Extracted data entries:
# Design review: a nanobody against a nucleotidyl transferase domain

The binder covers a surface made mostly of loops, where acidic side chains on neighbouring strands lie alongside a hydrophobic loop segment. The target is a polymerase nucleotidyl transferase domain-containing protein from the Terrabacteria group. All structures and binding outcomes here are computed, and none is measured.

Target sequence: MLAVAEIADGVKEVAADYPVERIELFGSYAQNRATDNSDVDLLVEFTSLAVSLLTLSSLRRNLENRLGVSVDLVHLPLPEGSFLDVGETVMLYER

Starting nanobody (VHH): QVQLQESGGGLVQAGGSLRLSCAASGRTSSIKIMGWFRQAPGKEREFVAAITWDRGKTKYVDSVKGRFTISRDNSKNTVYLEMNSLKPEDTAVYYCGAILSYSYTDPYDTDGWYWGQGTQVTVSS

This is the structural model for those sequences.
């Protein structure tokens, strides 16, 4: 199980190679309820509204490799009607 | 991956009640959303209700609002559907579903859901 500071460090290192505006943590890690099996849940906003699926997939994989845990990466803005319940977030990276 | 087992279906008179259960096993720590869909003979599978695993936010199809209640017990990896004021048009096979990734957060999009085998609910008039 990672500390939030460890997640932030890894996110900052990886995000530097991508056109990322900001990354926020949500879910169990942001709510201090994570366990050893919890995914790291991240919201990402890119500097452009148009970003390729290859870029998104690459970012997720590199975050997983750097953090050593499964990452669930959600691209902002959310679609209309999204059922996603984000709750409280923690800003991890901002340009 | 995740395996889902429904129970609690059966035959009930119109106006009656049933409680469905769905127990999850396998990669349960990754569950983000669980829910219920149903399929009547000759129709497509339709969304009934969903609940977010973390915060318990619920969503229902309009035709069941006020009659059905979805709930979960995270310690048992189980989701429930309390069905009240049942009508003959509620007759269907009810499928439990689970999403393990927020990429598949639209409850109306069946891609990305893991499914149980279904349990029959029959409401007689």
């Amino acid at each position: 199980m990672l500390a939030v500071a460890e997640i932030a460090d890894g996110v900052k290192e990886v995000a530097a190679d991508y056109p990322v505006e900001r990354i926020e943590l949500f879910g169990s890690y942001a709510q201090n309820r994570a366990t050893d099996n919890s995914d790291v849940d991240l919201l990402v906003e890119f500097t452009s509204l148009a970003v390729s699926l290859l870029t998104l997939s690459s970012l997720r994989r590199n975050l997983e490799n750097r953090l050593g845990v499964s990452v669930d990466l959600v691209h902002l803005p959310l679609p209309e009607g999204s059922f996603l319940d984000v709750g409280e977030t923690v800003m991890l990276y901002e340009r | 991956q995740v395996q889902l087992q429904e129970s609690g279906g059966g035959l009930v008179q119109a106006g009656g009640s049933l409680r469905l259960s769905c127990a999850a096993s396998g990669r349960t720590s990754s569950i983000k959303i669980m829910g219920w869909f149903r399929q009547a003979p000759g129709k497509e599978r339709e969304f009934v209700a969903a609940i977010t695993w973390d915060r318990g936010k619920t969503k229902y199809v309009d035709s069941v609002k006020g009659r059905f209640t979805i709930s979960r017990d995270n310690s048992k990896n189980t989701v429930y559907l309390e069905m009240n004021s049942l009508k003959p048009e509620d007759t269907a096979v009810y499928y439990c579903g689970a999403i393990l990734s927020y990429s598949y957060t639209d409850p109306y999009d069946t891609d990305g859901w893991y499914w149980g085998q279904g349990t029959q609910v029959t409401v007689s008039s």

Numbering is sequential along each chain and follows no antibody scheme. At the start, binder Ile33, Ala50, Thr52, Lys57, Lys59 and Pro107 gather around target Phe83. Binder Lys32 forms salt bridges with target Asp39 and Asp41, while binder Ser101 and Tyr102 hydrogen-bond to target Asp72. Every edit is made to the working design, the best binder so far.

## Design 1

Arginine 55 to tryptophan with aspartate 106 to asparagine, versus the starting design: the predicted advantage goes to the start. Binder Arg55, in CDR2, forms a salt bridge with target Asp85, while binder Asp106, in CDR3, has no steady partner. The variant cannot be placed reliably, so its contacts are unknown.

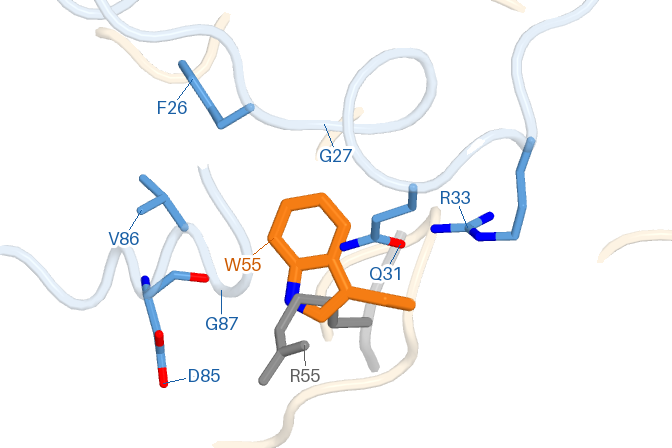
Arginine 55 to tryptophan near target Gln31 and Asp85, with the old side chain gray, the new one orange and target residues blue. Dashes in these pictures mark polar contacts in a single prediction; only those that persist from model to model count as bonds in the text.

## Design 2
--
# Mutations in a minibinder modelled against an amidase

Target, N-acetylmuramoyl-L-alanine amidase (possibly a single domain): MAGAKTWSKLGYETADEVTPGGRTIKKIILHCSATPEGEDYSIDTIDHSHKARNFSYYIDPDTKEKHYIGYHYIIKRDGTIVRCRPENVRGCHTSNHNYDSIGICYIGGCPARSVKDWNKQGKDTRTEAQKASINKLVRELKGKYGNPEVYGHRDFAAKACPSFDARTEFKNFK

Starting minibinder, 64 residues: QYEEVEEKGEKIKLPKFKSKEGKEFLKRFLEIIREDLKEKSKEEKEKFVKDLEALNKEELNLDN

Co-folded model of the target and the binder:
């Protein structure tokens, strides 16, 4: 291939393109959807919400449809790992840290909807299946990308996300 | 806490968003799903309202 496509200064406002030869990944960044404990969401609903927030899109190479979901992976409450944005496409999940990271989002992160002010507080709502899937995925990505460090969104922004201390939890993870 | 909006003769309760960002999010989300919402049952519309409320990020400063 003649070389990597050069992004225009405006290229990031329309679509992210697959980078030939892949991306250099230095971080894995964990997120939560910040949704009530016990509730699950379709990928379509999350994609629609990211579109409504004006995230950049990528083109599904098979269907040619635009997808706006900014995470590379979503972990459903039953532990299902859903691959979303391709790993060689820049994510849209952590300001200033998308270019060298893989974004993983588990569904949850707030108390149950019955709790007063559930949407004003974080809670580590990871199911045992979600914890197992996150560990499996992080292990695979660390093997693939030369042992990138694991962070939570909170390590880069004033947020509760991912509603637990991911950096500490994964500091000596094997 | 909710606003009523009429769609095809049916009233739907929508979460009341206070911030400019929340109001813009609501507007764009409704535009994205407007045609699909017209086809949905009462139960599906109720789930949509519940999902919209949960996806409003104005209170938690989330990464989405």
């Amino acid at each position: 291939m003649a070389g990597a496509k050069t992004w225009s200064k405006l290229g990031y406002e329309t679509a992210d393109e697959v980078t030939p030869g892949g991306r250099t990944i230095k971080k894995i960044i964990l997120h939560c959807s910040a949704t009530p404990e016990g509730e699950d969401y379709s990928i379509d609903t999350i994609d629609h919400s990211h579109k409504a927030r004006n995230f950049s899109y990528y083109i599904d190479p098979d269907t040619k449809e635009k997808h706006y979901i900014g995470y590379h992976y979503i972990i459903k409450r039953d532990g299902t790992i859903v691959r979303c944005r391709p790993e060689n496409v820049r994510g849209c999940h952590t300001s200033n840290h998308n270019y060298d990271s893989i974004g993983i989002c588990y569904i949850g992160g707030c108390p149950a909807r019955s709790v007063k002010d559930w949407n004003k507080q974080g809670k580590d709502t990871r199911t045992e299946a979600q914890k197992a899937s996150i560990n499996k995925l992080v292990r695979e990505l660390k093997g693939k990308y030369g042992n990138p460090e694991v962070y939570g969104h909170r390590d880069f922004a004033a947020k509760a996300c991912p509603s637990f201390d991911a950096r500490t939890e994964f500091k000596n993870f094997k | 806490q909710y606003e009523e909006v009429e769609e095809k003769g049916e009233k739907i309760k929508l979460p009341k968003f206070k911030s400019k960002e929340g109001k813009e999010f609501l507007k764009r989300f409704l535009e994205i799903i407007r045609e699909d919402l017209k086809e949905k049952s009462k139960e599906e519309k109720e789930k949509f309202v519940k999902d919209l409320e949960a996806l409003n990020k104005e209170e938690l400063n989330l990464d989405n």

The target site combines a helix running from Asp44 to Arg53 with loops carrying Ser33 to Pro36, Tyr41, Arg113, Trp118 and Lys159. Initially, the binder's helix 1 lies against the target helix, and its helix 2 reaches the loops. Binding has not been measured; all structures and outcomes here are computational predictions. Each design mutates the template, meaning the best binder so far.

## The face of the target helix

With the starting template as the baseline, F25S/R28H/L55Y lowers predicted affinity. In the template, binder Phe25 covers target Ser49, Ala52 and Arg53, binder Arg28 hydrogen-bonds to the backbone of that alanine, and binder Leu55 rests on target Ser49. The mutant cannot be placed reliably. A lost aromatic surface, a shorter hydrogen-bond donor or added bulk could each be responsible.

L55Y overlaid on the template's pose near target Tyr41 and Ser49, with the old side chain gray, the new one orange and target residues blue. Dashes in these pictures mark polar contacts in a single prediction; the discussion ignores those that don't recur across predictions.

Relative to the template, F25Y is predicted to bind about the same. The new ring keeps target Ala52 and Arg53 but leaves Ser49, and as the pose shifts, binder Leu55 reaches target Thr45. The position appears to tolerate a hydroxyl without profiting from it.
==
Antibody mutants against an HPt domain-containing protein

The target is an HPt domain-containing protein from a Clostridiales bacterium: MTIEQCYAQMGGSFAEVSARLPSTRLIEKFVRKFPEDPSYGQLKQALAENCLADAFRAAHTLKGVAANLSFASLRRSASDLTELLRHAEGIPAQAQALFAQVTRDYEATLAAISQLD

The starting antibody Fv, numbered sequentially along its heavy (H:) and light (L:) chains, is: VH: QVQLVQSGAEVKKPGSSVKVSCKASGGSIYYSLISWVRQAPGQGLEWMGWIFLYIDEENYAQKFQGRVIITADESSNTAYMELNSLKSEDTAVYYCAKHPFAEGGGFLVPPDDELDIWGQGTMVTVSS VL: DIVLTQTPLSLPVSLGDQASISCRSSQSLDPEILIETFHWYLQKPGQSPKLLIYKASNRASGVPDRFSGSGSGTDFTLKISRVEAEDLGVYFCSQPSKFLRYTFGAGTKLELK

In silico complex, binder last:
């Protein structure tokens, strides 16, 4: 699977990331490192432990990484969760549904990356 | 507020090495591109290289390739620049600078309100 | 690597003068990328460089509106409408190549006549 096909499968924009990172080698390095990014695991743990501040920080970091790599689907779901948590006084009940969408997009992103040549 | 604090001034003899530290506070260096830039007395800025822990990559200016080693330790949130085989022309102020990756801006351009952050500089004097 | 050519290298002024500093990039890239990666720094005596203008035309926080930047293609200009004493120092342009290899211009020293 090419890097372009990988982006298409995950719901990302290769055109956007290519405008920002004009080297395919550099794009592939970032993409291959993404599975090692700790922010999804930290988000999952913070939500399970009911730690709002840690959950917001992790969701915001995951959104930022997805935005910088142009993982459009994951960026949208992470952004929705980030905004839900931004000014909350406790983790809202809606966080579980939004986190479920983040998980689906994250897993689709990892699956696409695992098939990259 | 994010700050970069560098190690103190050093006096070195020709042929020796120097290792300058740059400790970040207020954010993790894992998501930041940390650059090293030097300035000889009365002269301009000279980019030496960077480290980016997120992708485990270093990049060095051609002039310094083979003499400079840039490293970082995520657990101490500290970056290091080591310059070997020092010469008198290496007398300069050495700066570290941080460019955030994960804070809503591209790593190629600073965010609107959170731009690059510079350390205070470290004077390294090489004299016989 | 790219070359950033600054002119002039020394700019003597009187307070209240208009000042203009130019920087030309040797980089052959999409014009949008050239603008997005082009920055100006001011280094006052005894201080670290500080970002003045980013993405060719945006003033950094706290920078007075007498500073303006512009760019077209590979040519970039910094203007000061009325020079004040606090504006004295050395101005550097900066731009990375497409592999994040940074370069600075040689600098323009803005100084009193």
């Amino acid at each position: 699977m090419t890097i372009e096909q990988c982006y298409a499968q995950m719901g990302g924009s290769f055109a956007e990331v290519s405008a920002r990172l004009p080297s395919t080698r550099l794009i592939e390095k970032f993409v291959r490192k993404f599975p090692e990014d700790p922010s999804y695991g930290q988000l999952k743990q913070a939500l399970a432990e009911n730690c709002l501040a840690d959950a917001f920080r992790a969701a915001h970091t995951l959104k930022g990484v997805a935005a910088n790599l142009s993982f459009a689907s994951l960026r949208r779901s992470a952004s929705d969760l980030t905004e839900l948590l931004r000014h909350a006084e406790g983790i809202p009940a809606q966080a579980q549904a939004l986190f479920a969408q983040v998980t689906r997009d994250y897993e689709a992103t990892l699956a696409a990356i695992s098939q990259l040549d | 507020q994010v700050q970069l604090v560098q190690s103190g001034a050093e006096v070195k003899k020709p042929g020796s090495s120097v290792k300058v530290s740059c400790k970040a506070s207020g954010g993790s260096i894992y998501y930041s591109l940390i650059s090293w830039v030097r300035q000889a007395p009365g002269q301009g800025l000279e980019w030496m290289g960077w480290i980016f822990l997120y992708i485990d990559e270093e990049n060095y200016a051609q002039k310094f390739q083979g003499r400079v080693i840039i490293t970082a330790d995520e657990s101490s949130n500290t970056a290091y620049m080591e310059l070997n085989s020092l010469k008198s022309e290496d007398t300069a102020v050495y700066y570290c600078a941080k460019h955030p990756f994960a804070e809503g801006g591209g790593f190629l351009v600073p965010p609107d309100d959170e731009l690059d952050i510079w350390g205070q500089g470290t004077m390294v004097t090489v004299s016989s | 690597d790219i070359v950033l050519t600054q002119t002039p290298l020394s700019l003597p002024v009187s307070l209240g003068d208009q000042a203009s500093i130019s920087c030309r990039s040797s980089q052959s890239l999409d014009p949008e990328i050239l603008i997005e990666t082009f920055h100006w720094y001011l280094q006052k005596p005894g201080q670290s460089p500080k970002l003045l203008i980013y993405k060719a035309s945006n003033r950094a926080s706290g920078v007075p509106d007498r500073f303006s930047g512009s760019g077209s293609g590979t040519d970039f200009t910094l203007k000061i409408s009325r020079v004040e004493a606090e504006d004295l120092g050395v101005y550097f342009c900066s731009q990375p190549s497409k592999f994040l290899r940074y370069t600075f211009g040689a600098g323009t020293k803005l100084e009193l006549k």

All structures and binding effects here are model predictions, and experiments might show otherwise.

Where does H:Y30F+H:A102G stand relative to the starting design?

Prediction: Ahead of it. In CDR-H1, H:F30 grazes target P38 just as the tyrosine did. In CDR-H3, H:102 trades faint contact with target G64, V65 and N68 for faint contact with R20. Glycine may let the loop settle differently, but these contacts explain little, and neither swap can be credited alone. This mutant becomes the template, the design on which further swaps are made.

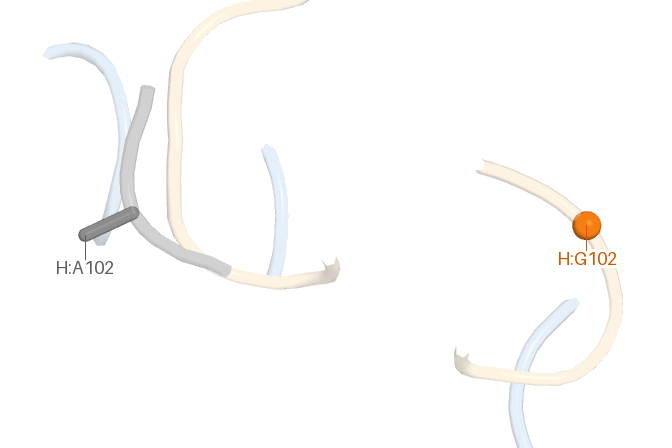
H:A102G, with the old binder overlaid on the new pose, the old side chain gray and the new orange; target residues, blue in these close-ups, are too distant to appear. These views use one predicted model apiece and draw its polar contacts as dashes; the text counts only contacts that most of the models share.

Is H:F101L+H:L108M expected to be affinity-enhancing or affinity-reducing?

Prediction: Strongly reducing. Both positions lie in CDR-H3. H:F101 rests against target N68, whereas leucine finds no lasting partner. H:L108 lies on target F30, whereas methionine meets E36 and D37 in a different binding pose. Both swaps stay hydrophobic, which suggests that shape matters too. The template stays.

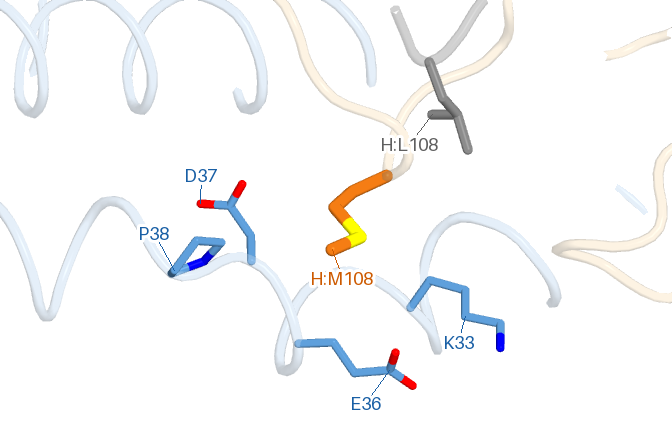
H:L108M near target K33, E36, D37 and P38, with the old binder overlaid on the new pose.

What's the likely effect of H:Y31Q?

What needs to be done:
Among the entries above, the line containing "# Design review: a", the line containing "The binder covers", and all lines between them are to be restated word for word; nothing else belongs in the reply.

The completed task:
# Design review: a nanobody against a nucleotidyl transferase domain

The binder covers a surface made mostly of loops, where acidic side chains on neighbouring strands lie alongside a hydrophobic loop segment. The target is a polymerase nucleotidyl transferase domain-containing protein from the Terrabacteria group. All structures and binding outcomes here are computed, and none is measured.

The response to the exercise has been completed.